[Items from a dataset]
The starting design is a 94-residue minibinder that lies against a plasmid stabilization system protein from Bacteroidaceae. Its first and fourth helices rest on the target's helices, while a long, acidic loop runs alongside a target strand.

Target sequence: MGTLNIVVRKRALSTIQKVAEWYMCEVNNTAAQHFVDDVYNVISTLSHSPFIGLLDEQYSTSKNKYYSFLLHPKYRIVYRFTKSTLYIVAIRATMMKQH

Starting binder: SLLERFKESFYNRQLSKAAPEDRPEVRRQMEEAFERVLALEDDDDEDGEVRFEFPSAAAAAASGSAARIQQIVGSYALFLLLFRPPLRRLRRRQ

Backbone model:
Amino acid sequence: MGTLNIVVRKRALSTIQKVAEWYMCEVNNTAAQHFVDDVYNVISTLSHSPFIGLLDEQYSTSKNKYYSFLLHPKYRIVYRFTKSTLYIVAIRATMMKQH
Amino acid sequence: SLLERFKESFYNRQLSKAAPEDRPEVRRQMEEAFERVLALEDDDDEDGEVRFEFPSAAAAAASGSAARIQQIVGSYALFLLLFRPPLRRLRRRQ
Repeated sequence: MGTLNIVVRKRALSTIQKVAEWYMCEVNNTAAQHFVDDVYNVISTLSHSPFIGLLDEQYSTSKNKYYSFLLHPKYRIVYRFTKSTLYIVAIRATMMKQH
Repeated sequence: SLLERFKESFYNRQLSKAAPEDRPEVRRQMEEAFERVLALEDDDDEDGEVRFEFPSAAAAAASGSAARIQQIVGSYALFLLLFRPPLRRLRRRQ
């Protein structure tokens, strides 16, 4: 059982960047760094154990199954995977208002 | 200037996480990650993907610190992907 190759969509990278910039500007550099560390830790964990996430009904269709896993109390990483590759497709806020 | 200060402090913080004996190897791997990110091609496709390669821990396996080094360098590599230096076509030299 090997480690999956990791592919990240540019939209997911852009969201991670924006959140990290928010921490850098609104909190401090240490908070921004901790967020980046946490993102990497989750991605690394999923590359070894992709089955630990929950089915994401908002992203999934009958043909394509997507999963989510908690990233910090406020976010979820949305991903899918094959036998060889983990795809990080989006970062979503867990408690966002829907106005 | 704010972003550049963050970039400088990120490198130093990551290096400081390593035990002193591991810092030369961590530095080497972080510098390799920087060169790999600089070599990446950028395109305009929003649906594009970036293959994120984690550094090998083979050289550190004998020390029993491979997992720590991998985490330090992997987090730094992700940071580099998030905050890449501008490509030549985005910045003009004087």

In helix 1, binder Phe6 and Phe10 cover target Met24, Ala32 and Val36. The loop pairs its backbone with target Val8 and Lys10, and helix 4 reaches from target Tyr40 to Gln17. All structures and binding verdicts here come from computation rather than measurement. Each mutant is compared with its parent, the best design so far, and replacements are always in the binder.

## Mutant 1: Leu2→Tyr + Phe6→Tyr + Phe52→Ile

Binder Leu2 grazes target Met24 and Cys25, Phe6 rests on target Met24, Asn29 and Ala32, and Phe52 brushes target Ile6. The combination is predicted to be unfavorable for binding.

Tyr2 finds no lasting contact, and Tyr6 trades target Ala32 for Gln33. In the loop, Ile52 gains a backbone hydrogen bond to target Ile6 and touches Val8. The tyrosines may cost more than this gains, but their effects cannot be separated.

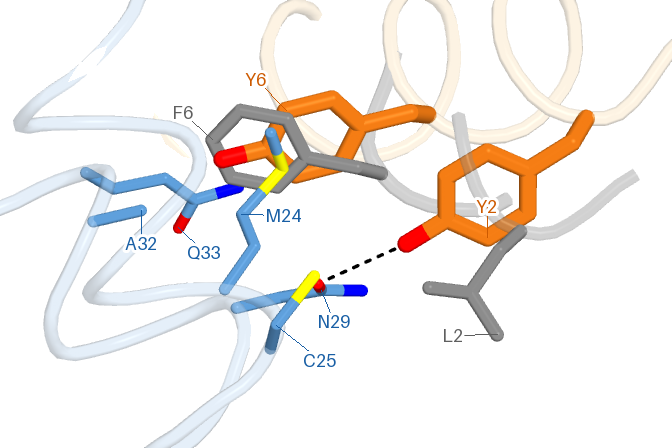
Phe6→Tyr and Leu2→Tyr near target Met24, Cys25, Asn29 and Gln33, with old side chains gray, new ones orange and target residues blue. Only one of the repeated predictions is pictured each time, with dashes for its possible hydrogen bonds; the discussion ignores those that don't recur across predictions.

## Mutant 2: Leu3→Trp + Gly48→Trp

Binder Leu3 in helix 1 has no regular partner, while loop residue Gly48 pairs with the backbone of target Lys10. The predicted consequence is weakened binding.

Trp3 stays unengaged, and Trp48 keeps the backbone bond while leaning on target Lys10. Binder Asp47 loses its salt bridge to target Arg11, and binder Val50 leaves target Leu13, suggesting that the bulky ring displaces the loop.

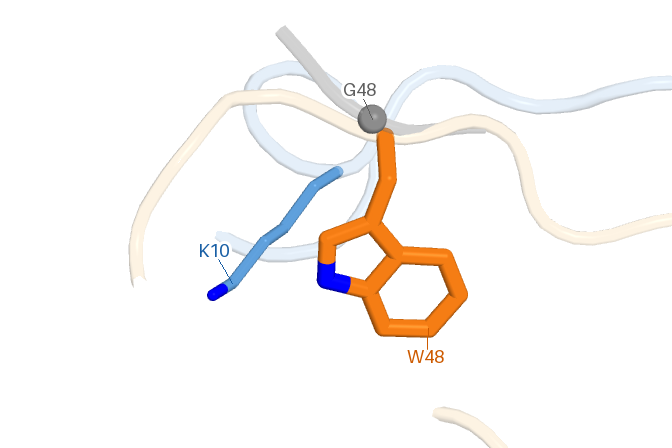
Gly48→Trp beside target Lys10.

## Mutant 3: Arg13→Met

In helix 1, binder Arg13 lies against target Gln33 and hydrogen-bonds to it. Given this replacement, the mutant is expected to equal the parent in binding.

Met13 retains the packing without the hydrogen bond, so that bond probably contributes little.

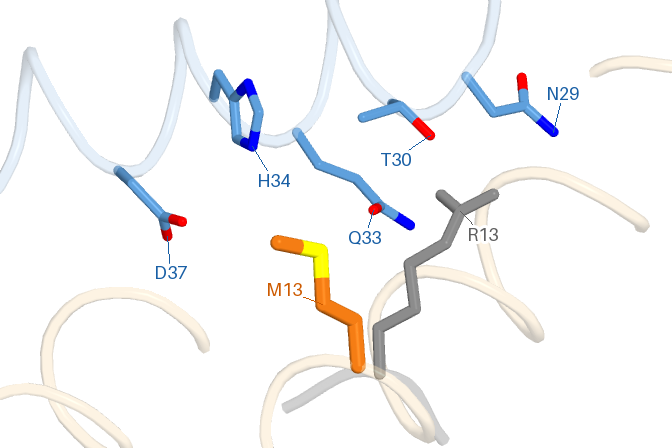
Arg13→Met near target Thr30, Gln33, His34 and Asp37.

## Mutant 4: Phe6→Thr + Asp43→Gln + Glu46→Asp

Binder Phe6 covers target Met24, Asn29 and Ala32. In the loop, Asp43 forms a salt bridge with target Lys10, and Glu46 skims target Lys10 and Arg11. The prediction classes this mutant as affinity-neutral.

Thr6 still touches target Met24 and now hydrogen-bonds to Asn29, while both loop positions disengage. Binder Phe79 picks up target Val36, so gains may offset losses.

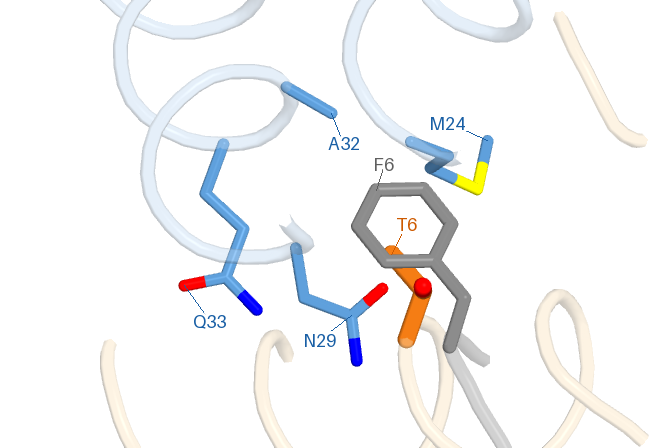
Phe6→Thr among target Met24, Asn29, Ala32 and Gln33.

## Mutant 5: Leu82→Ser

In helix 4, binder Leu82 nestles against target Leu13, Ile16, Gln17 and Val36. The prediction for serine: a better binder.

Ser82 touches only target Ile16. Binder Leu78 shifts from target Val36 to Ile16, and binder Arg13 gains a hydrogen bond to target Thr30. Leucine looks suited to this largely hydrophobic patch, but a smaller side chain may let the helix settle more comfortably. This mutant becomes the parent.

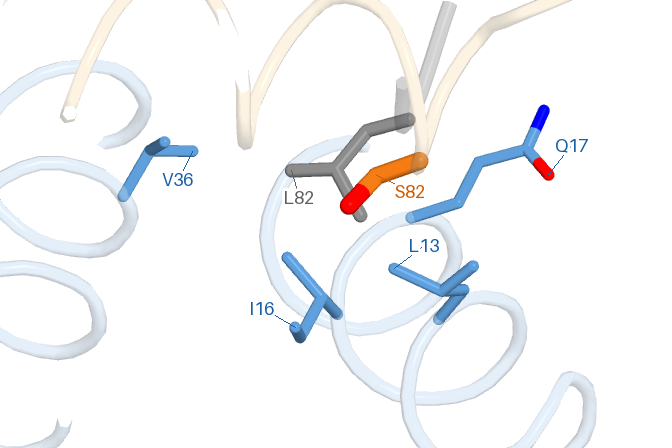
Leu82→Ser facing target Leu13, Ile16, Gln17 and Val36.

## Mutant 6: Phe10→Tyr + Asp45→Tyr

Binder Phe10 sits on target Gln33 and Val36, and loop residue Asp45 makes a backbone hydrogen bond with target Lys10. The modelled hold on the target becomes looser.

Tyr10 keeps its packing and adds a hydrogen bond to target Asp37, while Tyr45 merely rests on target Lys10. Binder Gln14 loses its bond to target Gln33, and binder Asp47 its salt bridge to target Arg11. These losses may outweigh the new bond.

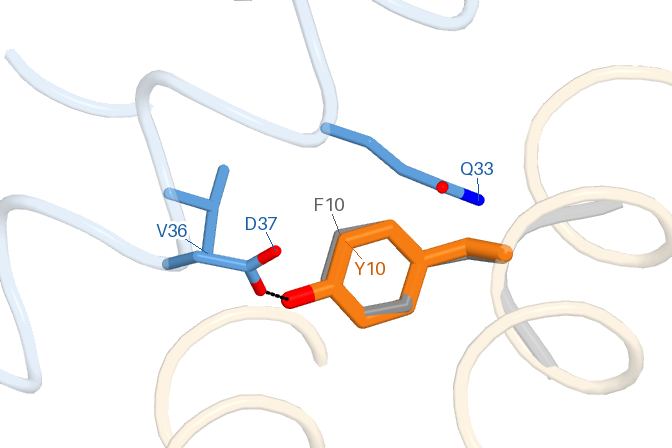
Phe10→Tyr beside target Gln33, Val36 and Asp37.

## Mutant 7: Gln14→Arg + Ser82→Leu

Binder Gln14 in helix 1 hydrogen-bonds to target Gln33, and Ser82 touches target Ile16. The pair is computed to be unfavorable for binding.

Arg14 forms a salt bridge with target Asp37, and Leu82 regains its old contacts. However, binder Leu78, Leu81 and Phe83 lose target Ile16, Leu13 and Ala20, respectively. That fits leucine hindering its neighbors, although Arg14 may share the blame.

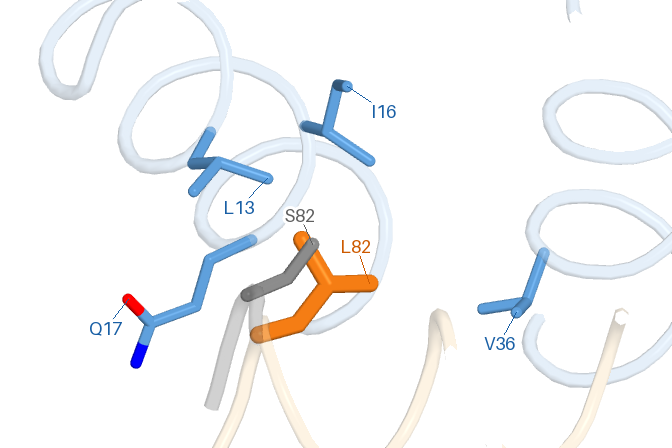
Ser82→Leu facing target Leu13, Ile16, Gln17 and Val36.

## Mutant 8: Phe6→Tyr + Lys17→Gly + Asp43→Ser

§ BRIEF:
Your output must consist only of the lines from the line with "Tyr10 keeps its" through the final line of the data, both included, reproduced exactly and free of pictures.

§ EXERCISE ANSWER:
Tyr10 keeps its packing and adds a hydrogen bond to target Asp37, while Tyr45 merely rests on target Lys10. Binder Gln14 loses its bond to target Gln33, and binder Asp47 its salt bridge to target Arg11. These losses may outweigh the new bond.

Phe10→Tyr beside target Gln33, Val36 and Asp37.

## Mutant 7: Gln14→Arg + Ser82→Leu

Binder Gln14 in helix 1 hydrogen-bonds to target Gln33, and Ser82 touches target Ile16. The pair is computed to be unfavorable for binding.

Arg14 forms a salt bridge with target Asp37, and Leu82 regains its old contacts. However, binder Leu78, Leu81 and Phe83 lose target Ile16, Leu13 and Ala20, respectively. That fits leucine hindering its neighbors, although Arg14 may share the blame.

Ser82→Leu facing target Leu13, Ile16, Gln17 and Val36.

## Mutant 8: Phe6→Tyr + Lys17→Gly + Asp43→Ser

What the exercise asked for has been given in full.